In an Australian study, researchers interviewed 1,600 14- and 15-year-olds, then again seven years later. Participants filled out a questionnaire, reporting on their use of marijuana and symptoms of depression or anxiety. A surprising 60% of the participants had used marijuana by the time they were 20. The researchers found that the young women who had used marijuana weekly as teenagers were twice as likely to have depression as a young adult than women who did not use the drug. Daily use as a teenager was associated with four times the risk of depression for young women.

Also, among the young adults, women who used marijuana daily were five times more likely to experience depression and anxiety than those who did not use the drug. However, the researchers found no relationship between teenage depression and anxiety and later use of marijuana. This refutes the idea that youths suffering from depression turn to marijuana as a way of self-medicating.
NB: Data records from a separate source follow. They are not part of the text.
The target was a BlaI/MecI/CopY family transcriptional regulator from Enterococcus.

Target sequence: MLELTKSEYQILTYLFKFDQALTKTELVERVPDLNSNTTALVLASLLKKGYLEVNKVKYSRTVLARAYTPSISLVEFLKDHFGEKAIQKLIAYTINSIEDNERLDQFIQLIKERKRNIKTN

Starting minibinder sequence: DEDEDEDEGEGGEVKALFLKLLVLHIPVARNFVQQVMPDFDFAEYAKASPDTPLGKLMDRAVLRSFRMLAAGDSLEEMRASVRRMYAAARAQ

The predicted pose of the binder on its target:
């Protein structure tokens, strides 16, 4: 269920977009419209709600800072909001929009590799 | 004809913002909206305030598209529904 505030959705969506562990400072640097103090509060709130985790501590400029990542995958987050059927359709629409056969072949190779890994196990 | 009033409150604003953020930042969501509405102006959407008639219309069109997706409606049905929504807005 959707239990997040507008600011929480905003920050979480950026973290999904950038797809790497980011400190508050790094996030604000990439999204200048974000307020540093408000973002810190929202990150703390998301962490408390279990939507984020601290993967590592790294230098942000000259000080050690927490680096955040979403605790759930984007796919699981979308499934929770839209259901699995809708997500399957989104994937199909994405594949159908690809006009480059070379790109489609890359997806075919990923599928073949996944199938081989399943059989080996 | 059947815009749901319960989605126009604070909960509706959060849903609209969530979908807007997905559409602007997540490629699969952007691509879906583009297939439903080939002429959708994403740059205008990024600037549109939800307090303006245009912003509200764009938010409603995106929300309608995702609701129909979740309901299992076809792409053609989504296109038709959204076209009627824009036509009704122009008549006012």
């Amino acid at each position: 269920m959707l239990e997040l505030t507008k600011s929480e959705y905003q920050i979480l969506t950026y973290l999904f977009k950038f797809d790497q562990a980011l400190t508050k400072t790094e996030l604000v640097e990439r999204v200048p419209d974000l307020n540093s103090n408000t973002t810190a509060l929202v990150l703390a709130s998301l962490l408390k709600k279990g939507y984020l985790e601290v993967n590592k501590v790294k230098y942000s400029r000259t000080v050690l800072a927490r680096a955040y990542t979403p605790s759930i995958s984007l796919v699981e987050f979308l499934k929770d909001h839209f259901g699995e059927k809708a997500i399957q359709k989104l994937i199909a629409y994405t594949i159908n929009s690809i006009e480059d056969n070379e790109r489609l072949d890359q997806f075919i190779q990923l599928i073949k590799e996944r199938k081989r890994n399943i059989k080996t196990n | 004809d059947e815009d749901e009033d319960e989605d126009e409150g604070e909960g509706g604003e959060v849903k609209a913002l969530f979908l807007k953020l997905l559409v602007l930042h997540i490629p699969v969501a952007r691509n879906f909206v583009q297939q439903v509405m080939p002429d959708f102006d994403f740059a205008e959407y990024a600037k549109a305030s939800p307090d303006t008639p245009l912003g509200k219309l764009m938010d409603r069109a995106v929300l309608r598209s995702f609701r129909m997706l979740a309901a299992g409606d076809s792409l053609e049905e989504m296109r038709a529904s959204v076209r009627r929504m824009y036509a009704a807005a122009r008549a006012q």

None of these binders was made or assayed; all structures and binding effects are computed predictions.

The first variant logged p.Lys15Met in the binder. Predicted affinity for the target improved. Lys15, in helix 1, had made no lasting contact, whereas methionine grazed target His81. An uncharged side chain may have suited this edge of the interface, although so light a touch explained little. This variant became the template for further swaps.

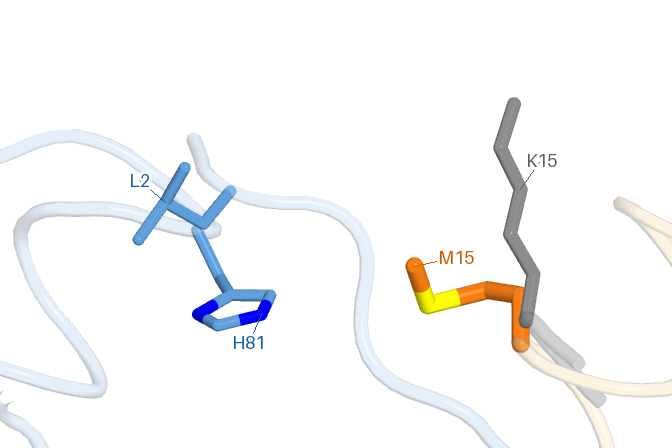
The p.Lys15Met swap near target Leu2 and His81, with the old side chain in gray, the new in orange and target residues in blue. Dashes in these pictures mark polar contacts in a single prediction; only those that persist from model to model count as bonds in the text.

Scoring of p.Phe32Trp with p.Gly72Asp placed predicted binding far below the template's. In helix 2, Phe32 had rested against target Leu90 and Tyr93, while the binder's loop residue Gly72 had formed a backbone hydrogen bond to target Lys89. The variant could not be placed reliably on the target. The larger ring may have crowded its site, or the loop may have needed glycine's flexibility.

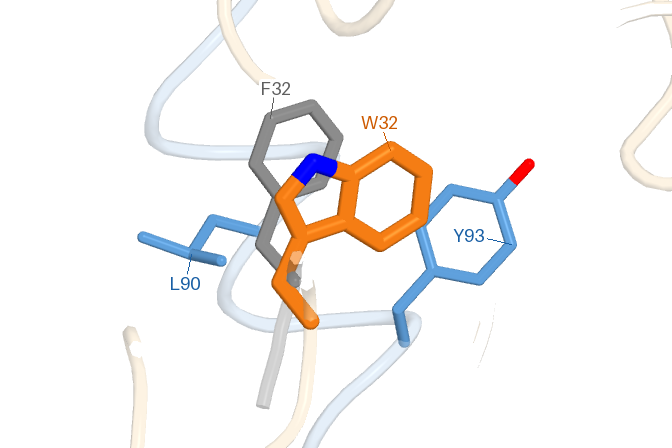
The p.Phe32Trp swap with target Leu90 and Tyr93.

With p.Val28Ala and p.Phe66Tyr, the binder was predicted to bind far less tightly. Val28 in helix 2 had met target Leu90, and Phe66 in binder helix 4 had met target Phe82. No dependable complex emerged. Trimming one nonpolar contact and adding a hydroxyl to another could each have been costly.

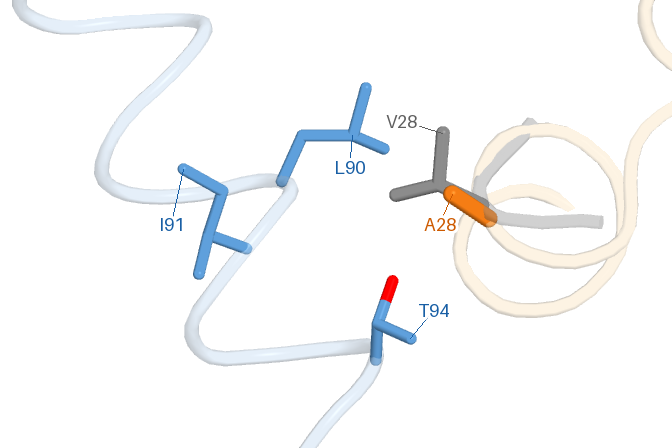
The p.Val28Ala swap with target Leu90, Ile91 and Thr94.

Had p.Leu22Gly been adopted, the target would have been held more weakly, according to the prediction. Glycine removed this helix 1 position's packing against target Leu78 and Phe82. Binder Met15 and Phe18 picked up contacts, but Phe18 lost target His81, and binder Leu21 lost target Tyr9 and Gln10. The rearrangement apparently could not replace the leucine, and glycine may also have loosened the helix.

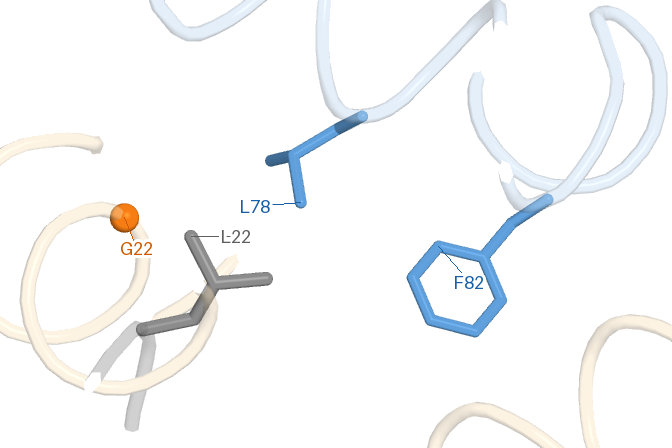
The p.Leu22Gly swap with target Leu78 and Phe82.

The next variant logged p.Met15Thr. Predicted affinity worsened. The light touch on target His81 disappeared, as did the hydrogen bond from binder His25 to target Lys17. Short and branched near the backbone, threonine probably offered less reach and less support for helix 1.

Another study involved close to 2,000 participants in the Baltimore area who were interviewed in 1980 and then again between 1994 and 1996. The researchers assessed the participants for signs of marijuana abuse and symptoms of depression. Researchers defined abusers of marijuana as people for whom the drug caused social problems, such as inability to perform at work. The results showed people who initially did not have depressive symptoms but abused marijuana were more than four times as likely to have depressive symptoms at the follow-up date than those who did not abuse marijuana. The depressive symptoms associated with earlier marijuana abuse included suicidal thoughts and a feeling of boredom. As in the Australian study, participants with depressive symptoms at the start of the study were not more likely to abuse marijuana later on than participants without such symptoms.
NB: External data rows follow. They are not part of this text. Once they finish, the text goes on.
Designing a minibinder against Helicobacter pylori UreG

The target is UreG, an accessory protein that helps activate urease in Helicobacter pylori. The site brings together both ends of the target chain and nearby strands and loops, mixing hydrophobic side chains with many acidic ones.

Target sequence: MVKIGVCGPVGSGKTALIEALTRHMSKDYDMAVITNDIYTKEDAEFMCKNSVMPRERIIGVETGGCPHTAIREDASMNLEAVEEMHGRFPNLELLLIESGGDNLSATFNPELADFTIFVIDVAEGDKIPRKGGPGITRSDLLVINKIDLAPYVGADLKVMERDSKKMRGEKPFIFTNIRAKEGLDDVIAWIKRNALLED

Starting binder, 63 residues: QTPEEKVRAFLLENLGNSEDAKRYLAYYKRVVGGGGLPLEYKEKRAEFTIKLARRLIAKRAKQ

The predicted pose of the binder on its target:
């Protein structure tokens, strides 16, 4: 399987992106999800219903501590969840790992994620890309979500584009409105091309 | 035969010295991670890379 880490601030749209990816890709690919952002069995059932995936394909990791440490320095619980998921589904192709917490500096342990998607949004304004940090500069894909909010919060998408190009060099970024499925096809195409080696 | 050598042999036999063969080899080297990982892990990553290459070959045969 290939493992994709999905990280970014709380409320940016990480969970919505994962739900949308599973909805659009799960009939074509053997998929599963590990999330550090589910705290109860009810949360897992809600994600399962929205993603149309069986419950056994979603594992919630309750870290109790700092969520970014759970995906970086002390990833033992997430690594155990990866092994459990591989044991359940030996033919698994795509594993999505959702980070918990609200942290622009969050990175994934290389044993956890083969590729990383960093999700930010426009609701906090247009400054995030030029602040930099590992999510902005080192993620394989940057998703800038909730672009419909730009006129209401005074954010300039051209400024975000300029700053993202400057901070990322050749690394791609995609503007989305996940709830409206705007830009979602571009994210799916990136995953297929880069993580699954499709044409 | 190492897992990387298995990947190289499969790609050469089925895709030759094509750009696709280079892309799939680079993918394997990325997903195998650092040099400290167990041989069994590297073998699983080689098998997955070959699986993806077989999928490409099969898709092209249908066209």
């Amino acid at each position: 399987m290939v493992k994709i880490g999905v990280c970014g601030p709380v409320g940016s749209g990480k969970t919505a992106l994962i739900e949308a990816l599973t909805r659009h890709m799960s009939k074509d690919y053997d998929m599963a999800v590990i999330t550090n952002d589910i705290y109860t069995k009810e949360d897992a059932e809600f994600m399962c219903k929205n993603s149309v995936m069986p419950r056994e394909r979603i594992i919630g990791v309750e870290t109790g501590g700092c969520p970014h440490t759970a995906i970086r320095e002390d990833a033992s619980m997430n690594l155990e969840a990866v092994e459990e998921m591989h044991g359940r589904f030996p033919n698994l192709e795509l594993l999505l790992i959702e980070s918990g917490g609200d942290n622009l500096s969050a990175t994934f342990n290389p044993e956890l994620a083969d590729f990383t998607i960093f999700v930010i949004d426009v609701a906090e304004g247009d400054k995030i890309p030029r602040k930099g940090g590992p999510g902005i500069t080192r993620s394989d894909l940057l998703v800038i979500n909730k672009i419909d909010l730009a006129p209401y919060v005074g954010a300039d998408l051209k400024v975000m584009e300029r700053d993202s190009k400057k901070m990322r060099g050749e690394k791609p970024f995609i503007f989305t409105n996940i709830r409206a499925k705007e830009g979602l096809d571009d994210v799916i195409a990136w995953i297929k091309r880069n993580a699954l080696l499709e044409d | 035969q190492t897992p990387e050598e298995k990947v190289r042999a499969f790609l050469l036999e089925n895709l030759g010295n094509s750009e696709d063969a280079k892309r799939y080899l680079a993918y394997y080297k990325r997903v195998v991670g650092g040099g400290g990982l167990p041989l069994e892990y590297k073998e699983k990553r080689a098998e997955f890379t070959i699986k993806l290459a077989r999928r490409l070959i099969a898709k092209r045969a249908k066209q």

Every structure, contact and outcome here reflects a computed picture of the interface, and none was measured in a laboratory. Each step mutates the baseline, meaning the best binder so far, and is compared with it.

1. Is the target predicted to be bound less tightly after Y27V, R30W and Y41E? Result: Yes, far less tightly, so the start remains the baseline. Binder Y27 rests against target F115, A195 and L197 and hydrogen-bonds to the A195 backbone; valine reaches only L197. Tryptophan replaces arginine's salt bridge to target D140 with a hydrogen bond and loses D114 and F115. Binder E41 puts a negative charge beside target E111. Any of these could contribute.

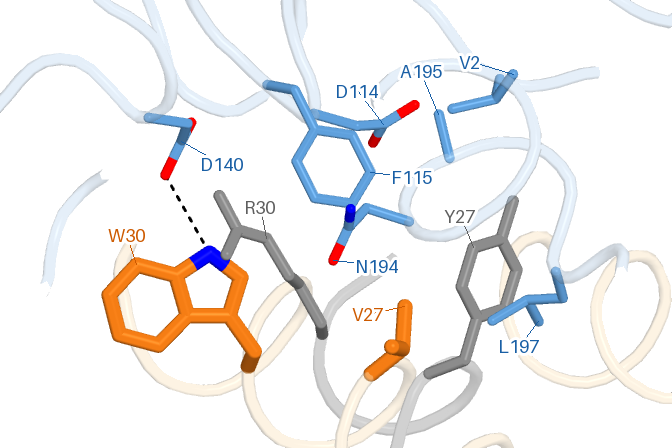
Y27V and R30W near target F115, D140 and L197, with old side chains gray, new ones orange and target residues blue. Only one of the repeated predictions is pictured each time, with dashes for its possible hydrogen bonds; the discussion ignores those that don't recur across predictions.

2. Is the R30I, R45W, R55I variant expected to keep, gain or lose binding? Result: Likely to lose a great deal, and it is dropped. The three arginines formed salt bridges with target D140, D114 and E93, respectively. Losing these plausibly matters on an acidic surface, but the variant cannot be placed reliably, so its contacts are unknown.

Marijuana use has also been linked to schizophrenia. In a study of 50,000 Swedish military draftees, the use of marijuana during adolescence was associated with a 30% increase in risk of developing schizophrenia. The study also showed a higher risk of schizophrenia with more frequent marijuana use. The researchers of this study found these results were independent of personality traits and the use of other drugs.

From these studies, it is clear that marijuana use is related to subsequent depression and schizophrenia. It is still not clear, however, whether marijuana triggers the onset of illness in individuals predisposed to such conditions or whether it actually causes the illnesses. Some researchers believe that psychosocial factors that result from marijuana use—such as educational failure and unemployment—may contribute to depression. Other researchers think that marijuana may have a lasting chemical effect on the central nervous system and its functions involving memory, emotion, cognition, and movement.

In addition to its widespread availability, marijuana’s recent popularity may be largely based on the perception that it is safer than cigarettes and alcohol, according to an editorial in the British Medical Journal. But these studies show marijuana is not the harmless drug many believe it is, but that it can have a negative impact on your mental health.